- [Task item]:
Every line with the string "residues" should be copied from the data.

- [Task input]:
[Start of section]

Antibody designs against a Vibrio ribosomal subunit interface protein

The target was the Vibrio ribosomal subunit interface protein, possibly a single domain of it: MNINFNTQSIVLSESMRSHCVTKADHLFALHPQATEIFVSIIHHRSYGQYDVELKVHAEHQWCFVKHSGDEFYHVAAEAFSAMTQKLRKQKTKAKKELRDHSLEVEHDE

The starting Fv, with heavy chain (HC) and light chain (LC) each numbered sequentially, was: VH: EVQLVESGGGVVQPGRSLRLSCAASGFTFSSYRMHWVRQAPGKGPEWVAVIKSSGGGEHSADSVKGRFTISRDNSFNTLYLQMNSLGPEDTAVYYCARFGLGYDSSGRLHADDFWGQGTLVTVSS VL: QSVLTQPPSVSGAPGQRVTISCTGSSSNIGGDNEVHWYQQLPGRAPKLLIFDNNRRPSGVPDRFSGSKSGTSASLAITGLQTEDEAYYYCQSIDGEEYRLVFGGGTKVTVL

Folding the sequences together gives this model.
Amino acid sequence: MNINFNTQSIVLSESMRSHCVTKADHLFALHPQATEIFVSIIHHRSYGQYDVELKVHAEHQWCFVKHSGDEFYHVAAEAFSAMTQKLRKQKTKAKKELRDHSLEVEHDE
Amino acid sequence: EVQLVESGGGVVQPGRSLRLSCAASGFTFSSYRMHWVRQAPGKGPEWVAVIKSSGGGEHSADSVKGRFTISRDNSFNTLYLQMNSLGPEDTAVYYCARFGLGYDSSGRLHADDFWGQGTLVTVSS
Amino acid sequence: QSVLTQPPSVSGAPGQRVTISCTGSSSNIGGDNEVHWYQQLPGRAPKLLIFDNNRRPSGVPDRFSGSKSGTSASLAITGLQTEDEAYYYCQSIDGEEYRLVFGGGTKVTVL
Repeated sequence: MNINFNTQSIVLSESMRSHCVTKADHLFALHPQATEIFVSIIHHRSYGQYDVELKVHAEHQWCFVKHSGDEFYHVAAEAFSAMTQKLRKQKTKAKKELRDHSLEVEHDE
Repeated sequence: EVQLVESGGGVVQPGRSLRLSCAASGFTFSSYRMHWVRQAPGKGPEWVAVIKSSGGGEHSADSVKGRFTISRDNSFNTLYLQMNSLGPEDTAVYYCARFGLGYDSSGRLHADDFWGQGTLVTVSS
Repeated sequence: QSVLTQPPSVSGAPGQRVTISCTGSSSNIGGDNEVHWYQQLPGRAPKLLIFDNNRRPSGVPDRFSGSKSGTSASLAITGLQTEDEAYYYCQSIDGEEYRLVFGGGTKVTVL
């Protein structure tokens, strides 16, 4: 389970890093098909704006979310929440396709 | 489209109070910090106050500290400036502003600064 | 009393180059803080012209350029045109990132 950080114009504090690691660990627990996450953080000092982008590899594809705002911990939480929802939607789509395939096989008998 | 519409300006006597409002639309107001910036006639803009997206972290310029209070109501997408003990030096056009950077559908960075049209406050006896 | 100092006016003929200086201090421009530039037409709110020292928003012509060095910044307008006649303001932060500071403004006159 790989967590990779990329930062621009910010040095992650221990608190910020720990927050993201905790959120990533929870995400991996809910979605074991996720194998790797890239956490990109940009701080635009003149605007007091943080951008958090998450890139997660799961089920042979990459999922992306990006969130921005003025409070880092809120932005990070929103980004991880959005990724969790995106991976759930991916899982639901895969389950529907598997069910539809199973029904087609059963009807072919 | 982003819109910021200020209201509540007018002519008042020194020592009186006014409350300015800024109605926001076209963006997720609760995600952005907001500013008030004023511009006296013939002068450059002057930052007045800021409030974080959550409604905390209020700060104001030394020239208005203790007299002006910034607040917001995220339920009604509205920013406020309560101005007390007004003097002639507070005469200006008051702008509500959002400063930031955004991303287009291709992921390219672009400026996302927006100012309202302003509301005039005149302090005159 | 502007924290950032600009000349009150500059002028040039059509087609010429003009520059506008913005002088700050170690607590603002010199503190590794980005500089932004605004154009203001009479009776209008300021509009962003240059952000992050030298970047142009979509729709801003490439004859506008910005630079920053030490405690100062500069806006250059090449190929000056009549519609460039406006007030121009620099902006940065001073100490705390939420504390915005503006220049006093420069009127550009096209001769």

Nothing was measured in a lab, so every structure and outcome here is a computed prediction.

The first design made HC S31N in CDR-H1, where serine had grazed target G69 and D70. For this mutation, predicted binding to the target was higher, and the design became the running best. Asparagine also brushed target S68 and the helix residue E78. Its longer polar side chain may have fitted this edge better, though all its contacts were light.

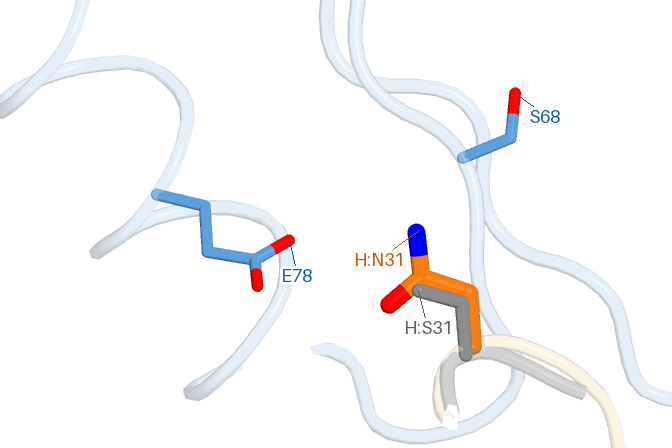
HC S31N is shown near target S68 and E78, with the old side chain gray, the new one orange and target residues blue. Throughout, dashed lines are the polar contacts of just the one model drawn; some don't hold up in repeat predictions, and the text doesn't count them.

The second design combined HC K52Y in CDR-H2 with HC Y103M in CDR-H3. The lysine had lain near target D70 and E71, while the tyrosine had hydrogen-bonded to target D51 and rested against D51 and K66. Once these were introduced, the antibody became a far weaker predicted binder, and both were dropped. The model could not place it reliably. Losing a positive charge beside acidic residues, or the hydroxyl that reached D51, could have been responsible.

[End of section]

- [Finished task]:
HC S31N is shown near target S68 and E78, with the old side chain gray, the new one orange and target residues blue. Throughout, dashed lines are the polar contacts of just the one model drawn; some don't hold up in repeat predictions, and the text doesn't count them.
The second design combined HC K52Y in CDR-H2 with HC Y103M in CDR-H3. The lysine had lain near target D70 and E71, while the tyrosine had hydrogen-bonded to target D51 and rested against D51 and K66. Once these were introduced, the antibody became a far weaker predicted binder, and both were dropped. The model could not place it reliably. Losing a positive charge beside acidic residues, or the hydroxyl that reached D51, could have been responsible.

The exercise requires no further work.